• Task details: Exactly repeat all the records below, omitting the images they hold.
┌─ Exercise materials
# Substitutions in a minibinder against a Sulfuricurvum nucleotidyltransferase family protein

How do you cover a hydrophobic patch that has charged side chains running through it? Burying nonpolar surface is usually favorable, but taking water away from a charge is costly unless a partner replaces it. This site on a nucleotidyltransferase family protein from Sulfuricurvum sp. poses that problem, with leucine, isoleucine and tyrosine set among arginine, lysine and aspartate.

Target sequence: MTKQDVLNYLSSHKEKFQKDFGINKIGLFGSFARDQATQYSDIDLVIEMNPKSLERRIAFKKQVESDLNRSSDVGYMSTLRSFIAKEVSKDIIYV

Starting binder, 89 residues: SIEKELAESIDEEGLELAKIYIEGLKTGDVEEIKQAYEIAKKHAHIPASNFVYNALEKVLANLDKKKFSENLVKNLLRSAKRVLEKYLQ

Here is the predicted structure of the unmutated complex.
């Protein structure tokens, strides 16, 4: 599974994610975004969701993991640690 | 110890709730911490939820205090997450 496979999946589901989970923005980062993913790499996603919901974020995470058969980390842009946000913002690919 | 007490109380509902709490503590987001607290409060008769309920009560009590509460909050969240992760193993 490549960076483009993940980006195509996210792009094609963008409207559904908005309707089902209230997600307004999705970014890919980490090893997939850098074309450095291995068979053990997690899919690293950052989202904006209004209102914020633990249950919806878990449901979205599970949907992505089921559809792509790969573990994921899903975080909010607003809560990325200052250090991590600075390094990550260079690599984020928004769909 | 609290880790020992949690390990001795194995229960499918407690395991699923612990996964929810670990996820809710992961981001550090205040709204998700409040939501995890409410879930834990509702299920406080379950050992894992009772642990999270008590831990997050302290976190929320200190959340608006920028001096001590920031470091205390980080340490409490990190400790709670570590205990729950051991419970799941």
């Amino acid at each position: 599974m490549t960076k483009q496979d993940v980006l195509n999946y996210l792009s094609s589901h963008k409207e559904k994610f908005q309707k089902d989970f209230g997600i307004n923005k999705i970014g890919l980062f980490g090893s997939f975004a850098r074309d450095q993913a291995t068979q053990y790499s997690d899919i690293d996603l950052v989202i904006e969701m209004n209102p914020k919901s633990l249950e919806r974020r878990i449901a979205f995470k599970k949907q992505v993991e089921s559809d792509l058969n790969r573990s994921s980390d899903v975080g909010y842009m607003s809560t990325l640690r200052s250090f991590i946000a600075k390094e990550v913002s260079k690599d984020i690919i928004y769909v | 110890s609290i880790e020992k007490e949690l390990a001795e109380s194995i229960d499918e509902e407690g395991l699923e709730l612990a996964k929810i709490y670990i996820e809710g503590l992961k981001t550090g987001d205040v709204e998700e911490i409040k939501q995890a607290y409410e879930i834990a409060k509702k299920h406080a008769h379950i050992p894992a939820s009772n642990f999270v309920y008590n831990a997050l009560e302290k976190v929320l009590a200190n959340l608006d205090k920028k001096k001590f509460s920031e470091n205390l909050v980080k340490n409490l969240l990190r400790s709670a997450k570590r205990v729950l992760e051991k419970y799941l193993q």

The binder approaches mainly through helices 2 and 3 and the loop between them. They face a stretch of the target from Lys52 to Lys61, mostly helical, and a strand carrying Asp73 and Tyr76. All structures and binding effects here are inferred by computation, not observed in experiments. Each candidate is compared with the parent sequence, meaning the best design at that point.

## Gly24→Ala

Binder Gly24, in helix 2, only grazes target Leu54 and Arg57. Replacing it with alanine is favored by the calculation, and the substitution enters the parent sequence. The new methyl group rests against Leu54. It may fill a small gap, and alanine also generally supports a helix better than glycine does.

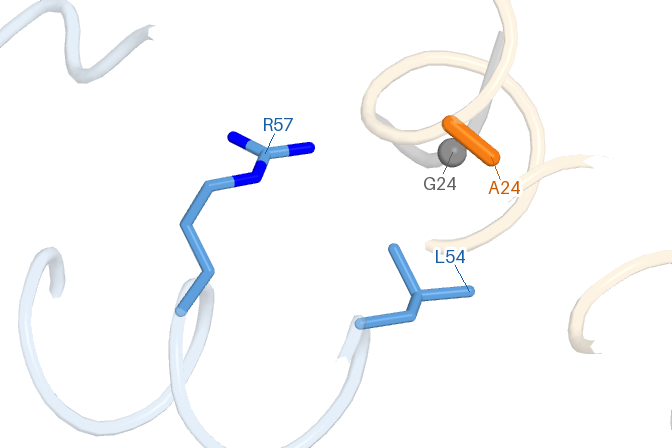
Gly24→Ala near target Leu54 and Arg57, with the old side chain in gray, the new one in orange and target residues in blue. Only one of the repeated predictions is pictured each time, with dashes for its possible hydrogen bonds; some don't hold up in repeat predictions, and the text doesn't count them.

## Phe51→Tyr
└─
• Expected output:
# Substitutions in a minibinder against a Sulfuricurvum nucleotidyltransferase family protein

How do you cover a hydrophobic patch that has charged side chains running through it? Burying nonpolar surface is usually favorable, but taking water away from a charge is costly unless a partner replaces it. This site on a nucleotidyltransferase family protein from Sulfuricurvum sp. poses that problem, with leucine, isoleucine and tyrosine set among arginine, lysine and aspartate.

Target sequence: MTKQDVLNYLSSHKEKFQKDFGINKIGLFGSFARDQATQYSDIDLVIEMNPKSLERRIAFKKQVESDLNRSSDVGYMSTLRSFIAKEVSKDIIYV

Starting binder, 89 residues: SIEKELAESIDEEGLELAKIYIEGLKTGDVEEIKQAYEIAKKHAHIPASNFVYNALEKVLANLDKKKFSENLVKNLLRSAKRVLEKYLQ

Here is the predicted structure of the unmutated complex.
């Protein structure tokens, strides 16, 4: 599974994610975004969701993991640690 | 110890709730911490939820205090997450 496979999946589901989970923005980062993913790499996603919901974020995470058969980390842009946000913002690919 | 007490109380509902709490503590987001607290409060008769309920009560009590509460909050969240992760193993 490549960076483009993940980006195509996210792009094609963008409207559904908005309707089902209230997600307004999705970014890919980490090893997939850098074309450095291995068979053990997690899919690293950052989202904006209004209102914020633990249950919806878990449901979205599970949907992505089921559809792509790969573990994921899903975080909010607003809560990325200052250090991590600075390094990550260079690599984020928004769909 | 609290880790020992949690390990001795194995229960499918407690395991699923612990996964929810670990996820809710992961981001550090205040709204998700409040939501995890409410879930834990509702299920406080379950050992894992009772642990999270008590831990997050302290976190929320200190959340608006920028001096001590920031470091205390980080340490409490990190400790709670570590205990729950051991419970799941």
């Amino acid at each position: 599974m490549t960076k483009q496979d993940v980006l195509n999946y996210l792009s094609s589901h963008k409207e559904k994610f908005q309707k089902d989970f209230g997600i307004n923005k999705i970014g890919l980062f980490g090893s997939f975004a850098r074309d450095q993913a291995t068979q053990y790499s997690d899919i690293d996603l950052v989202i904006e969701m209004n209102p914020k919901s633990l249950e919806r974020r878990i449901a979205f995470k599970k949907q992505v993991e089921s559809d792509l058969n790969r573990s994921s980390d899903v975080g909010y842009m607003s809560t990325l640690r200052s250090f991590i946000a600075k390094e990550v913002s260079k690599d984020i690919i928004y769909v | 110890s609290i880790e020992k007490e949690l390990a001795e109380s194995i229960d499918e509902e407690g395991l699923e709730l612990a996964k929810i709490y670990i996820e809710g503590l992961k981001t550090g987001d205040v709204e998700e911490i409040k939501q995890a607290y409410e879930i834990a409060k509702k299920h406080a008769h379950i050992p894992a939820s009772n642990f999270v309920y008590n831990a997050l009560e302290k976190v929320l009590a200190n959340l608006d205090k920028k001096k001590f509460s920031e470091n205390l909050v980080k340490n409490l969240l990190r400790s709670a997450k570590r205990v729950l992760e051991k419970y799941l193993q």

The binder approaches mainly through helices 2 and 3 and the loop between them. They face a stretch of the target from Lys52 to Lys61, mostly helical, and a strand carrying Asp73 and Tyr76. All structures and binding effects here are inferred by computation, not observed in experiments. Each candidate is compared with the parent sequence, meaning the best design at that point.

## Gly24→Ala

Binder Gly24, in helix 2, only grazes target Leu54 and Arg57. Replacing it with alanine is favored by the calculation, and the substitution enters the parent sequence. The new methyl group rests against Leu54. It may fill a small gap, and alanine also generally supports a helix better than glycine does.

Gly24→Ala near target Leu54 and Arg57, with the old side chain in gray, the new one in orange and target residues in blue. Only one of the repeated predictions is pictured each time, with dashes for its possible hydrogen bonds; some don't hold up in repeat predictions, and the text doesn't count them.

## Phe51→Tyr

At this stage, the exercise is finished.